# What you will do:
Write out again, exactly, the lines below starting at the one with "L106Y with target I71, L75, I92 and V94." and ending at the one with "Predicted starting complex, target".

Segment Start: Exercise material

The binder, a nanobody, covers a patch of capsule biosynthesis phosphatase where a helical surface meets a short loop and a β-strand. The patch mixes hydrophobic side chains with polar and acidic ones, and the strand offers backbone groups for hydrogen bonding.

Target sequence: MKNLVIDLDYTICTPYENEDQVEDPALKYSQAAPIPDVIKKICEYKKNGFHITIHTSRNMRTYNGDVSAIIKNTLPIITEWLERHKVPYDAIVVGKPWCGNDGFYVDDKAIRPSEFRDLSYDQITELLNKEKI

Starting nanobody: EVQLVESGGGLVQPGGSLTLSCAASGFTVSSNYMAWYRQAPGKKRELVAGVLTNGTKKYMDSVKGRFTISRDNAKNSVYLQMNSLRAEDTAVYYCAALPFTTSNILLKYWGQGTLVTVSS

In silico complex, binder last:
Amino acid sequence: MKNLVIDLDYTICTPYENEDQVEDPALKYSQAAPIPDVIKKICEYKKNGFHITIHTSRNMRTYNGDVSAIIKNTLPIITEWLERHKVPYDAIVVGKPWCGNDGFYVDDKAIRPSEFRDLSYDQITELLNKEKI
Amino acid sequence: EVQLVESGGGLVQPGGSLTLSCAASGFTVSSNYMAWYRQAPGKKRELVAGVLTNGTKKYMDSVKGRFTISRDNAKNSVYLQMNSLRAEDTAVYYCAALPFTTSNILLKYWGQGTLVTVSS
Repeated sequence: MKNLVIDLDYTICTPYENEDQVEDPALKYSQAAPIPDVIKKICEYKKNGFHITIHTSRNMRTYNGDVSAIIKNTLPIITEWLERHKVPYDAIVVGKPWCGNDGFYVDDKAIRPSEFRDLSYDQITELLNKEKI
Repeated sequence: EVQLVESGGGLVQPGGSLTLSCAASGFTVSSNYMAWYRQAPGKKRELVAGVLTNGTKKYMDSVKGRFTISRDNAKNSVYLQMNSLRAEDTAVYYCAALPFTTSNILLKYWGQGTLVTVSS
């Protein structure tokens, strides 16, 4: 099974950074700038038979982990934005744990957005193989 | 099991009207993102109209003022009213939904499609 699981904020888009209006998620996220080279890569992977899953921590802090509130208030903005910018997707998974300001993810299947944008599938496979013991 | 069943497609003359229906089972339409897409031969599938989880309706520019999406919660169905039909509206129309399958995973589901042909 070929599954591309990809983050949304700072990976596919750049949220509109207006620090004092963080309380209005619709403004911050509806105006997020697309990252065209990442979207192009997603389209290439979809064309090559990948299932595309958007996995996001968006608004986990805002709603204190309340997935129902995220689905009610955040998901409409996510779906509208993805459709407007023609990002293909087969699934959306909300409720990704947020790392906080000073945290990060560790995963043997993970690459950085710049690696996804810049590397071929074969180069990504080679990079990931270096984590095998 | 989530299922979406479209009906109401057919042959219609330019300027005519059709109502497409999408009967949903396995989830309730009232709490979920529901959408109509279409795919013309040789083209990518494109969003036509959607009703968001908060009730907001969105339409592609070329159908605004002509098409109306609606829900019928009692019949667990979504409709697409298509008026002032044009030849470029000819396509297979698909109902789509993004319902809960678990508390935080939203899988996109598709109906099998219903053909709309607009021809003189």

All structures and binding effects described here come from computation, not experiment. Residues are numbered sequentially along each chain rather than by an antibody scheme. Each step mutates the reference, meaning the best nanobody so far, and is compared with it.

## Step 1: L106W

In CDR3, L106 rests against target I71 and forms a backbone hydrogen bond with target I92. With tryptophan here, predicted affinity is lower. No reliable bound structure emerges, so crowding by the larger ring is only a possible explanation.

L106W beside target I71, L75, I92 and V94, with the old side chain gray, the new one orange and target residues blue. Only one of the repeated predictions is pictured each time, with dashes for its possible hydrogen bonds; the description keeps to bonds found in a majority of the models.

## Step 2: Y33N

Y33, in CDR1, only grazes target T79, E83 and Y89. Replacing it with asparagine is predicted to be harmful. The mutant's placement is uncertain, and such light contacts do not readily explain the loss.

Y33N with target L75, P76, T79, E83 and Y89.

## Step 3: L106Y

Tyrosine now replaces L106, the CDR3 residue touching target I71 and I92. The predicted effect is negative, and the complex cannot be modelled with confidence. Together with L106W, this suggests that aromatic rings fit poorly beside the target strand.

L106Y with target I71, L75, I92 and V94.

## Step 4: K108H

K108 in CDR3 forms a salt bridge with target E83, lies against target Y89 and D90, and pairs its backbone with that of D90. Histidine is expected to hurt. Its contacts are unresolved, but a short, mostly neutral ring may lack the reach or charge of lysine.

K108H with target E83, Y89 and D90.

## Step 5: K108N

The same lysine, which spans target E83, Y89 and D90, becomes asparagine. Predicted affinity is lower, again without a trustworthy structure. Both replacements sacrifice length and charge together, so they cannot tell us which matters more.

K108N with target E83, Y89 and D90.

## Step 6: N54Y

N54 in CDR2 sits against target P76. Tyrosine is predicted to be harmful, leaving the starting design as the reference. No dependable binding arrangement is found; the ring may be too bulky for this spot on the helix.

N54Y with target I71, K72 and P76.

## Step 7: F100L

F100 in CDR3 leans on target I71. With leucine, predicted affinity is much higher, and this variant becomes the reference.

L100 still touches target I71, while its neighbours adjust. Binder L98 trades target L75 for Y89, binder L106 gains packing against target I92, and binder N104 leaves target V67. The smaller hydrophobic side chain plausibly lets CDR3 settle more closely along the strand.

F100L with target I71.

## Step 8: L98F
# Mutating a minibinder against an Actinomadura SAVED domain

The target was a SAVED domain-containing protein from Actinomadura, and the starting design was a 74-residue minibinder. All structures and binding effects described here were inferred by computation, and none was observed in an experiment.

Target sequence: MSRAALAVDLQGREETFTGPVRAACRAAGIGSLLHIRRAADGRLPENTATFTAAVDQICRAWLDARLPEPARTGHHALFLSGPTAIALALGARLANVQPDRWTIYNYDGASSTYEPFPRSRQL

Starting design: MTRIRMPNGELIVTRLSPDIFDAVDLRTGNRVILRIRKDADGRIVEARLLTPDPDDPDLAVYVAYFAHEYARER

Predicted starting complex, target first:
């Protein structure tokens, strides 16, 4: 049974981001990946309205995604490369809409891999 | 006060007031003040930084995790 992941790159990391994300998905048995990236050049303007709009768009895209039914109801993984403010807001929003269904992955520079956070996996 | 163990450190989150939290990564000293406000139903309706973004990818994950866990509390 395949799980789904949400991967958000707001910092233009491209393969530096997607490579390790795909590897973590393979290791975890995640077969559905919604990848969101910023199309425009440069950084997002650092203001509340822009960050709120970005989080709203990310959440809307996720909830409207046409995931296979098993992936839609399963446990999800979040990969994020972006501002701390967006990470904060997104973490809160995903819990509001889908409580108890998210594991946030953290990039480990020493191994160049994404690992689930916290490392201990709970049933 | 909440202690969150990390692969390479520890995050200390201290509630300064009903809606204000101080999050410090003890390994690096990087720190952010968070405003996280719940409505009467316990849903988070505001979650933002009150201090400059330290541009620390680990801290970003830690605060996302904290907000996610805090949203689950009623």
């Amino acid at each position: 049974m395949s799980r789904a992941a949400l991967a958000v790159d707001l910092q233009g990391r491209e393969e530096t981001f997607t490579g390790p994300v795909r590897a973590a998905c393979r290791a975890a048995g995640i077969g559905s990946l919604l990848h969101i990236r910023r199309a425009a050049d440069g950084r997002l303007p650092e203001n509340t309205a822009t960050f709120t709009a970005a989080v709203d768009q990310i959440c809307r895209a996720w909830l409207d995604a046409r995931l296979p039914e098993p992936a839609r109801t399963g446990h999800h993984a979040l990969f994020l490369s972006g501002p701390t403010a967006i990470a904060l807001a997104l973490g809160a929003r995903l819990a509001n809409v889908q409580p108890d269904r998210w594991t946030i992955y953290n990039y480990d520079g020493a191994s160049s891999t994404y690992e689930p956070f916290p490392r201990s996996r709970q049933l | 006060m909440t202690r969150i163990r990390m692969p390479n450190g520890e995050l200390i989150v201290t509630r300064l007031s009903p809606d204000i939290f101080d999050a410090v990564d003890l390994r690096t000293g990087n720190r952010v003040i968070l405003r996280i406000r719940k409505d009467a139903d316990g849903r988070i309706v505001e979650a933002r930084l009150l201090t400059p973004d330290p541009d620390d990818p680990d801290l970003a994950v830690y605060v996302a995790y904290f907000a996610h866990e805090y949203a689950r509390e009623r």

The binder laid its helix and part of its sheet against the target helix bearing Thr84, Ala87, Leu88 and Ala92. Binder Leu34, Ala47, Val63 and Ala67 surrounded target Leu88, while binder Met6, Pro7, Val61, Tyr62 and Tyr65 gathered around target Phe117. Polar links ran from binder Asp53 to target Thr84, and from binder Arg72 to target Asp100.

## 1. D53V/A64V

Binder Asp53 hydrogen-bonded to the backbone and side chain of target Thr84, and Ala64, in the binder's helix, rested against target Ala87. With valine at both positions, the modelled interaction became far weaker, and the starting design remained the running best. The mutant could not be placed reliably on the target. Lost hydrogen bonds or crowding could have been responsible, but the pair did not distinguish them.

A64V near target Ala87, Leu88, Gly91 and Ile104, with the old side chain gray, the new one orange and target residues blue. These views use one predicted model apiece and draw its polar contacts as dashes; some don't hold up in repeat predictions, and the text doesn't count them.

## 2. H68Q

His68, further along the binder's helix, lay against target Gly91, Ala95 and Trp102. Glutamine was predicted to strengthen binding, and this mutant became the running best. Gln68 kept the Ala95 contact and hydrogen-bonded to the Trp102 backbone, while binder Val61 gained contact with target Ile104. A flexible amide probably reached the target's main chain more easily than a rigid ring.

Segment End: Exercise material

# Written response:
L106Y with target I71, L75, I92 and V94.

## Step 4: K108H

K108 in CDR3 forms a salt bridge with target E83, lies against target Y89 and D90, and pairs its backbone with that of D90. Histidine is expected to hurt. Its contacts are unresolved, but a short, mostly neutral ring may lack the reach or charge of lysine.

K108H with target E83, Y89 and D90.

## Step 5: K108N

The same lysine, which spans target E83, Y89 and D90, becomes asparagine. Predicted affinity is lower, again without a trustworthy structure. Both replacements sacrifice length and charge together, so they cannot tell us which matters more.

K108N with target E83, Y89 and D90.

## Step 6: N54Y

N54 in CDR2 sits against target P76. Tyrosine is predicted to be harmful, leaving the starting design as the reference. No dependable binding arrangement is found; the ring may be too bulky for this spot on the helix.

N54Y with target I71, K72 and P76.

## Step 7: F100L

F100 in CDR3 leans on target I71. With leucine, predicted affinity is much higher, and this variant becomes the reference.

L100 still touches target I71, while its neighbours adjust. Binder L98 trades target L75 for Y89, binder L106 gains packing against target I92, and binder N104 leaves target V67. The smaller hydrophobic side chain plausibly lets CDR3 settle more closely along the strand.

F100L with target I71.

## Step 8: L98F
# Mutating a minibinder against an Actinomadura SAVED domain

The target was a SAVED domain-containing protein from Actinomadura, and the starting design was a 74-residue minibinder. All structures and binding effects described here were inferred by computation, and none was observed in an experiment.

Target sequence: MSRAALAVDLQGREETFTGPVRAACRAAGIGSLLHIRRAADGRLPENTATFTAAVDQICRAWLDARLPEPARTGHHALFLSGPTAIALALGARLANVQPDRWTIYNYDGASSTYEPFPRSRQL

Starting design: MTRIRMPNGELIVTRLSPDIFDAVDLRTGNRVILRIRKDADGRIVEARLLTPDPDDPDLAVYVAYFAHEYARER

Predicted starting complex, target first:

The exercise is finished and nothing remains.